Monday, April 30, 2012

Hannah Arendt: Action is an end in itself

Hannah Arendt
I'm sitting here at home in Sandefjord. It's the last day of April. My thoughts go to Hannah Arendt and her critique of Kant's understanding of the concept and phenomenom of action. While Arendt has a radical understanding of action, Kant is not really concerned with action at all. He is concerned with morality. He has many ideas about morality, but very few, if any, of action. Both Arendt and Heidegger have written about this.

Arendt uses Kant as a starting point when she makes her critical analysis of action. She says that action is an end in itself. Not a means to reach a goal but an end in itself. This is the opposite of Kant. Saying that the important thing with actions is not that they have to be good, but that the freedom to act is important. Actions without freedom are no longer acts. She even says that bureaucracy and administration systems are not action oriented. They do not even act! Strongly put! It's a bit of a critical thought. However, she believes that politics has to do with action.
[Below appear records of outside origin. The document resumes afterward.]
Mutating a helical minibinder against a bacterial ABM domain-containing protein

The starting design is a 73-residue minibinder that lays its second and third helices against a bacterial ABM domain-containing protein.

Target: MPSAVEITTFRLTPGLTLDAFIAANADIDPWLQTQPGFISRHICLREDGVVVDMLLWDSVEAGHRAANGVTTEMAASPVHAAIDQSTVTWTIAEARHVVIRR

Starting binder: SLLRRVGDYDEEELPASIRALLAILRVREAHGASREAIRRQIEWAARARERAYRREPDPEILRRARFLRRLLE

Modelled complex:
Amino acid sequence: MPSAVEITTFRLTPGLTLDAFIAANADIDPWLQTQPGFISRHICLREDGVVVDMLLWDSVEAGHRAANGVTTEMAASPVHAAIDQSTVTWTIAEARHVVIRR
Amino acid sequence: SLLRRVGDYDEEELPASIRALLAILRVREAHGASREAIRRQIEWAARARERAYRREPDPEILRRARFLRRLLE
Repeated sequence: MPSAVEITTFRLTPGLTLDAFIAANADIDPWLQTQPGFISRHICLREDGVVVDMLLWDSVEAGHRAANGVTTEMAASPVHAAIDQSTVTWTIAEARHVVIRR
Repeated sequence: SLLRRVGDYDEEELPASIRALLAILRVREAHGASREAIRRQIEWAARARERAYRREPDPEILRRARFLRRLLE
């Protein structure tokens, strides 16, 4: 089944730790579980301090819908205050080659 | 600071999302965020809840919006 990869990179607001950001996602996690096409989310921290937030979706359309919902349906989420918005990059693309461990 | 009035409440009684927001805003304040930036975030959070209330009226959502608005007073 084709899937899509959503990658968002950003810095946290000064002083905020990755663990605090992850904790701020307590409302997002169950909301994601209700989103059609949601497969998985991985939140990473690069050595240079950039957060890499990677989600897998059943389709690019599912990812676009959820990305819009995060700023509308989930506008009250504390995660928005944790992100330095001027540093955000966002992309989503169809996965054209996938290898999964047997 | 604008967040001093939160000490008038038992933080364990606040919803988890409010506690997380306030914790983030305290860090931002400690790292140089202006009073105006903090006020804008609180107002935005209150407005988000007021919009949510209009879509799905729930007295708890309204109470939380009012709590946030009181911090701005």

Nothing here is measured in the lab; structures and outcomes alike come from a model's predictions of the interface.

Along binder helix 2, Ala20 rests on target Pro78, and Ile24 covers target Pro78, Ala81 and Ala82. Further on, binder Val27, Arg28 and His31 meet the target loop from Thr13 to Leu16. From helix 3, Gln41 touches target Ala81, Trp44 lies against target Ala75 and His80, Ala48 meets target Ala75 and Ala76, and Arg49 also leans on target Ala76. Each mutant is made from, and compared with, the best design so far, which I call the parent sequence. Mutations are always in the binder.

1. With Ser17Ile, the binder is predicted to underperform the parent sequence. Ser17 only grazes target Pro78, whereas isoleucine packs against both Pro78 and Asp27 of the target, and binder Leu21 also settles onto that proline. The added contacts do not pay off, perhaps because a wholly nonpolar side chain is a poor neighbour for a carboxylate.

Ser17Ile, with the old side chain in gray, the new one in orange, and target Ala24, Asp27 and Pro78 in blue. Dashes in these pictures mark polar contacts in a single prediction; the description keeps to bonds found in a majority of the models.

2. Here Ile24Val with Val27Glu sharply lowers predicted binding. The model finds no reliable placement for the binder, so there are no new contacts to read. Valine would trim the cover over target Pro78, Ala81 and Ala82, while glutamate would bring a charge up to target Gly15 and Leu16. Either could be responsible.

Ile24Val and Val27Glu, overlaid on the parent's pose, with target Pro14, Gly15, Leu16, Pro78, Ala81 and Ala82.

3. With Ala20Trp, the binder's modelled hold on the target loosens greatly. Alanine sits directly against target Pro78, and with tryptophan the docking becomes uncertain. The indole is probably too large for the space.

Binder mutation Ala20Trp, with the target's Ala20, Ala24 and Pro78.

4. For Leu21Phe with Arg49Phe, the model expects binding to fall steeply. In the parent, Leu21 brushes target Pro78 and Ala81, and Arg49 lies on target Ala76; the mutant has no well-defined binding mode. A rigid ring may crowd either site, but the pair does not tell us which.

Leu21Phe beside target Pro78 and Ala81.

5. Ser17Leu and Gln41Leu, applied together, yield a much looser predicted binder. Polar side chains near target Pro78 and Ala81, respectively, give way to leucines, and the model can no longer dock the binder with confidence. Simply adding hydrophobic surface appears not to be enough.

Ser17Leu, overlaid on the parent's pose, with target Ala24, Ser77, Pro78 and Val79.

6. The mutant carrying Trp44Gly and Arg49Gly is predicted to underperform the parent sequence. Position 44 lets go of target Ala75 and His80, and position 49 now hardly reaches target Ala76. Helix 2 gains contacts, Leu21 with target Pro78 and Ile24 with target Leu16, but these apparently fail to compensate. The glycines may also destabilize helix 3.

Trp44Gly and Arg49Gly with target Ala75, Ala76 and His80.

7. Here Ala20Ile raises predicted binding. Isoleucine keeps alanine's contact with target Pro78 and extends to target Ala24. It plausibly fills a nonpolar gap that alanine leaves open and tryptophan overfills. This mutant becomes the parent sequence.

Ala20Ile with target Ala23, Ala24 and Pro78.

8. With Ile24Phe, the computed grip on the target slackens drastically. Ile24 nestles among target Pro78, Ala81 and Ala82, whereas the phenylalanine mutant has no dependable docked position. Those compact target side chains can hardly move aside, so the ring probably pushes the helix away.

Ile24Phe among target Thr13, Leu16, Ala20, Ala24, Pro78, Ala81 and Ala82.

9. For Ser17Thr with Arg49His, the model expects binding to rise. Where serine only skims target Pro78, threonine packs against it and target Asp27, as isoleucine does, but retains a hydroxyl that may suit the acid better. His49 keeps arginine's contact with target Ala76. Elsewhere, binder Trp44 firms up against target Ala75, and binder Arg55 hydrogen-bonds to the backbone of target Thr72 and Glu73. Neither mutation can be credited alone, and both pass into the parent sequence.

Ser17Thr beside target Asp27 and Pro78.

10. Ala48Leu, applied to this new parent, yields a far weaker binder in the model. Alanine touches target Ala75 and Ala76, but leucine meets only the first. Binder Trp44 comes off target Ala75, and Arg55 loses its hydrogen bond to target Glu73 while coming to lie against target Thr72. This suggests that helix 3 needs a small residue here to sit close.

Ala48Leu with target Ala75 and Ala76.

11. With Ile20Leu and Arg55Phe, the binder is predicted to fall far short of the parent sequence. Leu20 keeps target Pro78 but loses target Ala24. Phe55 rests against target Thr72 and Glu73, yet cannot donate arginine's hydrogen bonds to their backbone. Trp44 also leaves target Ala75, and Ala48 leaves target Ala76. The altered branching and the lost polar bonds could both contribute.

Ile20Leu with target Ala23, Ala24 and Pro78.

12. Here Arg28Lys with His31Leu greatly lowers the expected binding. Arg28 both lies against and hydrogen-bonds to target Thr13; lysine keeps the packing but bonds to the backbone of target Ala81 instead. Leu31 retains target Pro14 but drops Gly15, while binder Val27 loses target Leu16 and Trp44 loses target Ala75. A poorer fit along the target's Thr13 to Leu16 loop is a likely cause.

Politics must never become bureaucracy and administration. Policies must be free. She bases her thoughts of act on her understanding Heidegger, considering his political view, this seems strange.
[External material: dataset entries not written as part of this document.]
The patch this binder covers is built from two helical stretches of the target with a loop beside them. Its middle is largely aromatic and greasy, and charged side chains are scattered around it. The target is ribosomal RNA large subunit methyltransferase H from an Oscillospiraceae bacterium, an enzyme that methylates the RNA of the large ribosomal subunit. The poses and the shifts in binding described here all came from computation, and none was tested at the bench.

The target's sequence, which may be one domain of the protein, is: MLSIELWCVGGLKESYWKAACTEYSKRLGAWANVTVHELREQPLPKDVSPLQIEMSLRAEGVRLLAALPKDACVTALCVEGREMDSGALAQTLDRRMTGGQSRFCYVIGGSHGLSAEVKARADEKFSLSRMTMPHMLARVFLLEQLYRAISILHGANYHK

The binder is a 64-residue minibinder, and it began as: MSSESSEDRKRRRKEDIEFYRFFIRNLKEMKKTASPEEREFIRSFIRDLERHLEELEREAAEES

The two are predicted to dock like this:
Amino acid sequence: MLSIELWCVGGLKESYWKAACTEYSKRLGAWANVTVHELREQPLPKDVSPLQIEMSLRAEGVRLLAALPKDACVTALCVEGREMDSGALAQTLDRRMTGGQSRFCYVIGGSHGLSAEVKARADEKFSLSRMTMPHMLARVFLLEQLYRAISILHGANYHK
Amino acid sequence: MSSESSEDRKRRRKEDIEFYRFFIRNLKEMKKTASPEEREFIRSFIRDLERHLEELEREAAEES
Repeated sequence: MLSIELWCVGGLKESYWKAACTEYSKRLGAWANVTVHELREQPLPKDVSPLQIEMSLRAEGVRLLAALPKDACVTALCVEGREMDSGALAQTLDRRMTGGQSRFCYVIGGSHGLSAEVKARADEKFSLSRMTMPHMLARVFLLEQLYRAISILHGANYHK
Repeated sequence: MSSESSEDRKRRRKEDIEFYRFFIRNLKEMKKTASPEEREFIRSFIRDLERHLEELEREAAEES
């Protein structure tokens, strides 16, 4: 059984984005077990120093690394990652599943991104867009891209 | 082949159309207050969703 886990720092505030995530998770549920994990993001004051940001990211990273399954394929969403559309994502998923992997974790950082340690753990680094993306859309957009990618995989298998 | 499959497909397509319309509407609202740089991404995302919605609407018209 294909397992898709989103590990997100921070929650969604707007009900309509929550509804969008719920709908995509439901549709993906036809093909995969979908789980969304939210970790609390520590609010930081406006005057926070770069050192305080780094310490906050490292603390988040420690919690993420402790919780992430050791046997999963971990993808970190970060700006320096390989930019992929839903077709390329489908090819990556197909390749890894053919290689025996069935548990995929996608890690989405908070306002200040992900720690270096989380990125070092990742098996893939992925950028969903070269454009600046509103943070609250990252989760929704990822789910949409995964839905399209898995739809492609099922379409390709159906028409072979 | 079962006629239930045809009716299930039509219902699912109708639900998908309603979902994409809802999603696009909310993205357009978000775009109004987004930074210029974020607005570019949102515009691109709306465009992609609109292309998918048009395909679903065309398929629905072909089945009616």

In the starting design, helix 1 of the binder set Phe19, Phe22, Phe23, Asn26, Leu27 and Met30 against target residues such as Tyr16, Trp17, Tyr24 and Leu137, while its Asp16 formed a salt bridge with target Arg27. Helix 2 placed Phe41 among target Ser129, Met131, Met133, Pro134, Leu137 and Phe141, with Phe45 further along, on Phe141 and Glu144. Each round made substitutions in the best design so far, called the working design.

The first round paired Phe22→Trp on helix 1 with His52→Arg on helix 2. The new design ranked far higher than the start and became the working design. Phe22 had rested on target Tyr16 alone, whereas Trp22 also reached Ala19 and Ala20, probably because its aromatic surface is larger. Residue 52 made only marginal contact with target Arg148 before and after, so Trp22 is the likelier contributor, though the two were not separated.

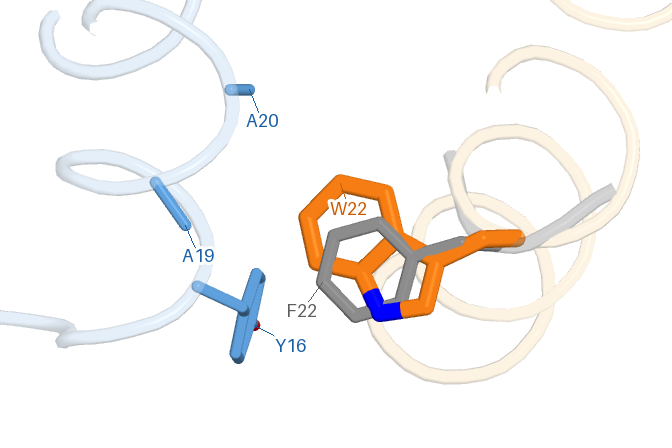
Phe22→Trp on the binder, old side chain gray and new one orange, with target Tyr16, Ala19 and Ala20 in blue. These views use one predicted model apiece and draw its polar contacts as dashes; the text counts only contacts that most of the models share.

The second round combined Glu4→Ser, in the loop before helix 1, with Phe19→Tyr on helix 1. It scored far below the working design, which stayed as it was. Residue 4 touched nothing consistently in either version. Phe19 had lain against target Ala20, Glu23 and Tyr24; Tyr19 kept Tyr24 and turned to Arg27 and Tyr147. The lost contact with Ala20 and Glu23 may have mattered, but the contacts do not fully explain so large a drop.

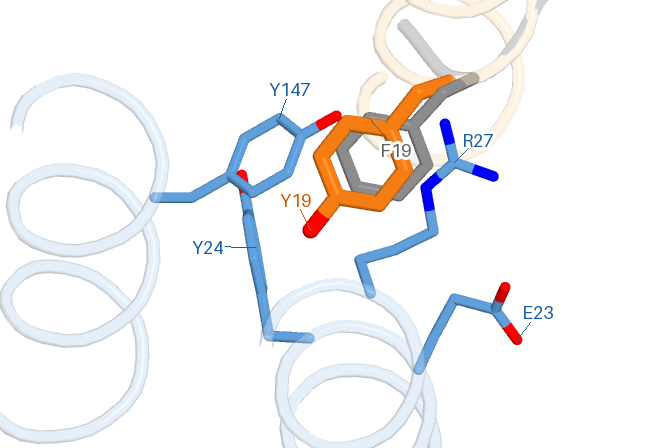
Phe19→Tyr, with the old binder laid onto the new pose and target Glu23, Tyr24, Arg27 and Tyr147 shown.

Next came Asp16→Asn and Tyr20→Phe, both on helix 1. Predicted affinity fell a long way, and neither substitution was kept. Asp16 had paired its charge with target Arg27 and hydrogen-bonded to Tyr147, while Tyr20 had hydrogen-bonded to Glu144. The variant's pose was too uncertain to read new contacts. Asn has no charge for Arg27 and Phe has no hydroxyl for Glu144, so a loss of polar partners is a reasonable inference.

It is interesting to imagine the connection with Arendts understanding of action with that of Kierkegaard. His understanding of action has been called a radical existential practice. What if I see them in context? Or read Arendt in light of Kierkegaard? I think both are based on Aristotle. And both criticize Plato's doctrine of truth. This makes perhaps the clearest Heidegger. Plato saw the truth that light, the sun is there and shines so clear to them that come out of the cave.
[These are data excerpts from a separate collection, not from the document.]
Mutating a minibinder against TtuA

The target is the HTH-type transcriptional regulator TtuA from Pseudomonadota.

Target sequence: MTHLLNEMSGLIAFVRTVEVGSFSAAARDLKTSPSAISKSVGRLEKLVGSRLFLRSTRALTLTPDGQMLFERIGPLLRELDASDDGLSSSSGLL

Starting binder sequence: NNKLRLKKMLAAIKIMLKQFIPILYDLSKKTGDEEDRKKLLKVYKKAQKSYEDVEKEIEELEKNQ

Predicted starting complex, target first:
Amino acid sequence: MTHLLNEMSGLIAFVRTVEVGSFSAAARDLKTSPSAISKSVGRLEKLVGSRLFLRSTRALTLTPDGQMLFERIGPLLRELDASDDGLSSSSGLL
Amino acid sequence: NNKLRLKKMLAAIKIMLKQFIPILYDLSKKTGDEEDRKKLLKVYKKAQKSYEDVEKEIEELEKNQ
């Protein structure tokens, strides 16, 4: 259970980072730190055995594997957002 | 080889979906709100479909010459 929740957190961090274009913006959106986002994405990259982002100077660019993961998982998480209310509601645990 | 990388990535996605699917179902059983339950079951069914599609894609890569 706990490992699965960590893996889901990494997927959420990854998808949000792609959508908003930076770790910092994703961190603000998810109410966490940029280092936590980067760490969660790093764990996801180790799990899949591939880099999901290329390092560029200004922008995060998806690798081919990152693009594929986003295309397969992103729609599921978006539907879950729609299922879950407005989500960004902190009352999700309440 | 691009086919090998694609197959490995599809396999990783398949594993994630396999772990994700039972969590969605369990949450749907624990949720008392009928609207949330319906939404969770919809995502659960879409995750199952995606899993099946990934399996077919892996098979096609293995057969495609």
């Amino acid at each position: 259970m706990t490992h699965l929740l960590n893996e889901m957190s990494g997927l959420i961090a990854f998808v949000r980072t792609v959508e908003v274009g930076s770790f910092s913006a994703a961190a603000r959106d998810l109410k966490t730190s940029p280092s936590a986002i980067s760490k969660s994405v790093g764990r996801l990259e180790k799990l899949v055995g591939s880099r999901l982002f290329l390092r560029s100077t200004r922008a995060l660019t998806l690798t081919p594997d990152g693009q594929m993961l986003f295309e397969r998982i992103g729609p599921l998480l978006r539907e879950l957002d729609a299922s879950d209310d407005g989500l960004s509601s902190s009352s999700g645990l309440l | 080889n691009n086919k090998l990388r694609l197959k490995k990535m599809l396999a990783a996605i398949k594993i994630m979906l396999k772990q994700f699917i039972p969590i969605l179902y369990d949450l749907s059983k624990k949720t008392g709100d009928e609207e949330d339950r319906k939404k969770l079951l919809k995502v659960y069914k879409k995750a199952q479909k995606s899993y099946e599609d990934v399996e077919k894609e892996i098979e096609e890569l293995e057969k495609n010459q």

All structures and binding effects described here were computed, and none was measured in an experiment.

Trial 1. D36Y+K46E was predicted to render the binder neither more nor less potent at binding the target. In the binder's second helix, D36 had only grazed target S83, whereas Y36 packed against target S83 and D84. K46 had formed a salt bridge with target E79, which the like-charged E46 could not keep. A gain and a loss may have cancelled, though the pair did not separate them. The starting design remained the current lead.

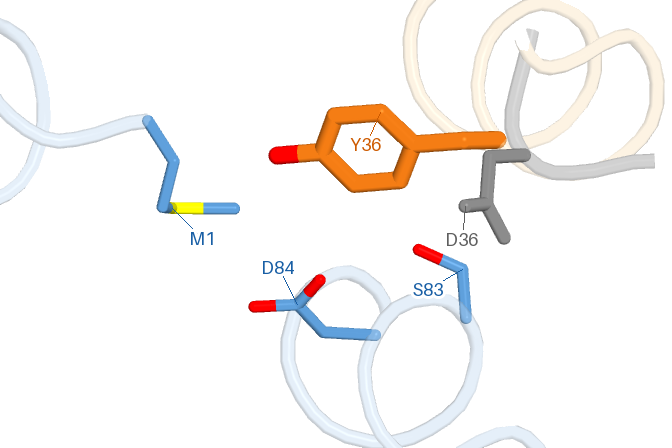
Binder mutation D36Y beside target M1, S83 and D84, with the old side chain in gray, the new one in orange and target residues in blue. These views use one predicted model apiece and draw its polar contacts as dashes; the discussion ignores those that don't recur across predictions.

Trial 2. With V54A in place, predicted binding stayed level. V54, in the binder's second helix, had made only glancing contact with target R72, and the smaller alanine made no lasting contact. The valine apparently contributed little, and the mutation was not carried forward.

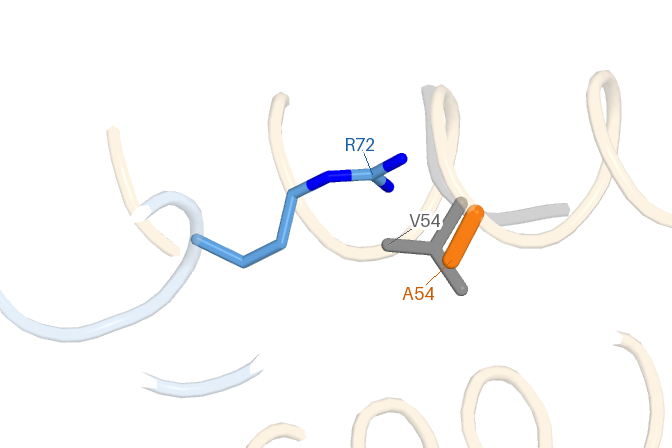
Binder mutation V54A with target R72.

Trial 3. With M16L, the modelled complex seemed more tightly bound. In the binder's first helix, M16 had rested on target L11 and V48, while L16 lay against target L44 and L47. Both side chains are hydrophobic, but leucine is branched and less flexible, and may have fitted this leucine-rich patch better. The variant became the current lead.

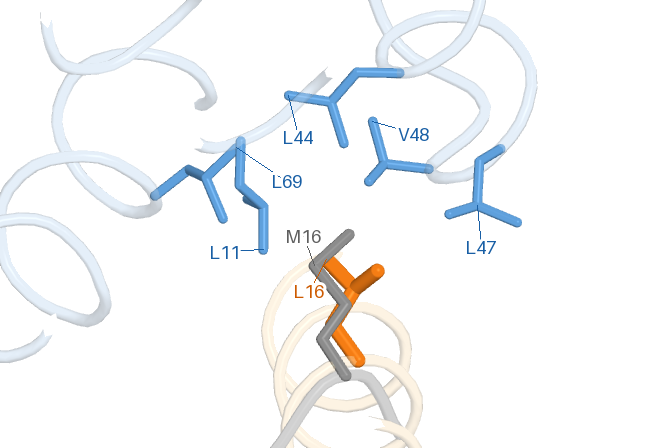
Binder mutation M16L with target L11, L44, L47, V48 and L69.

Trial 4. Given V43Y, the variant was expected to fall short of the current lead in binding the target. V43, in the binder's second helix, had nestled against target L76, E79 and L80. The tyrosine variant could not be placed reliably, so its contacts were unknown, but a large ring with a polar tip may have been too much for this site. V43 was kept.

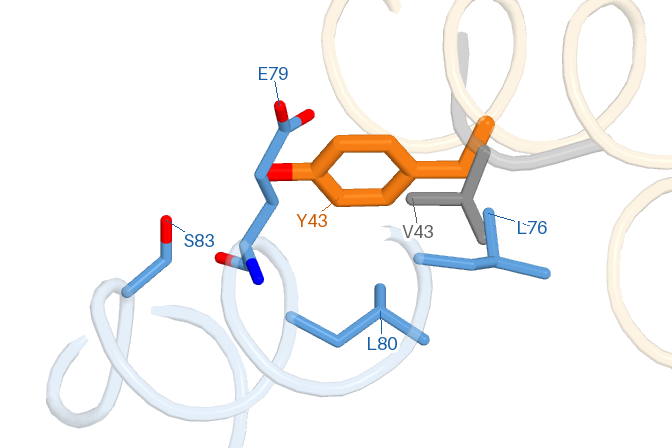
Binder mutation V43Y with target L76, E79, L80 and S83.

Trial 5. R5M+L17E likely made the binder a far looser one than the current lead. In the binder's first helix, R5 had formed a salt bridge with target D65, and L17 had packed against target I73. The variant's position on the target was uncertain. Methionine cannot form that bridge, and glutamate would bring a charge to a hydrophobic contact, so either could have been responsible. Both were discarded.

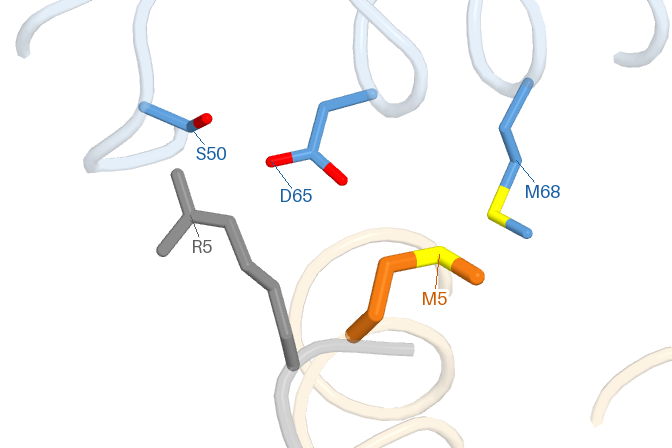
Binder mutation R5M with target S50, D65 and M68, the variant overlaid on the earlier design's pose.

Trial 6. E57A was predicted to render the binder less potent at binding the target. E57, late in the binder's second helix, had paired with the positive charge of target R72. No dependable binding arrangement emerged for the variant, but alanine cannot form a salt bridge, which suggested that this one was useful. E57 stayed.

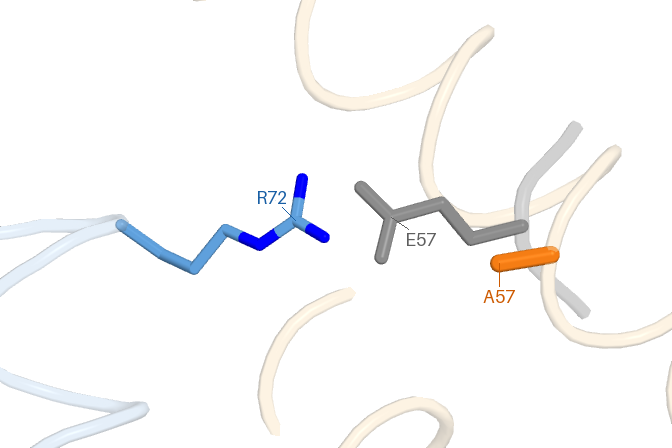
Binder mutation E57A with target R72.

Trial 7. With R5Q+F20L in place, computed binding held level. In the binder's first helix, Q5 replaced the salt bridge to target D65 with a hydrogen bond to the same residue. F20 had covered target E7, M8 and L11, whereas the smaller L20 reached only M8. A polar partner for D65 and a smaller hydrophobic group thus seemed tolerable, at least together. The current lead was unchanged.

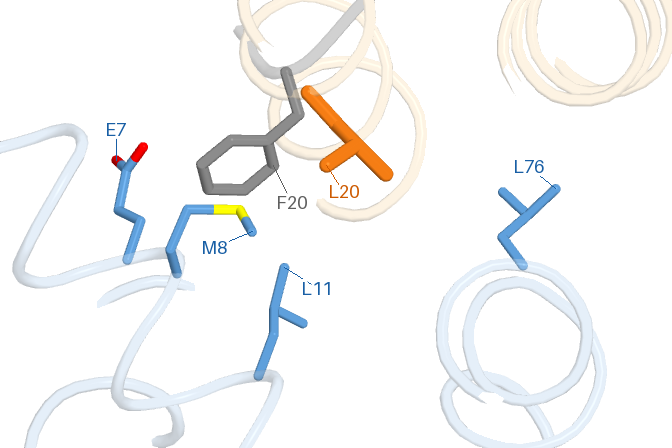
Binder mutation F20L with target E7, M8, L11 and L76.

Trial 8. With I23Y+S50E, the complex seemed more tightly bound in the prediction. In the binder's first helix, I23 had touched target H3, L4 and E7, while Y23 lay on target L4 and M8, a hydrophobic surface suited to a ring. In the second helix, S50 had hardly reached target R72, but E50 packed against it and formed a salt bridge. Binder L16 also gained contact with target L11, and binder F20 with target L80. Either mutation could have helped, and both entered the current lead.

Heidegger attempted to show that the truth that which is uncovered and that the truth lies in the movement. Thus the action. Kierkegaard believed that the truth lay in subjectivity. Being oneself. making responsibility for oneself and ones life. Being an individual in general. Especially in The Moment (Øieblikket) he is really radical. His political manifesto. He says in his journals that truth is the secret that the dying take with them. From this perspective, I see that " The Secrets of Knowledge" written by John Lundstøl is about truth (perhaps life as well). What a book! Politics as Lundstøl describes it, is poiesis, techne and praxis. It may be all three, but I think Lundstøl believe that politics is the most of all praxis.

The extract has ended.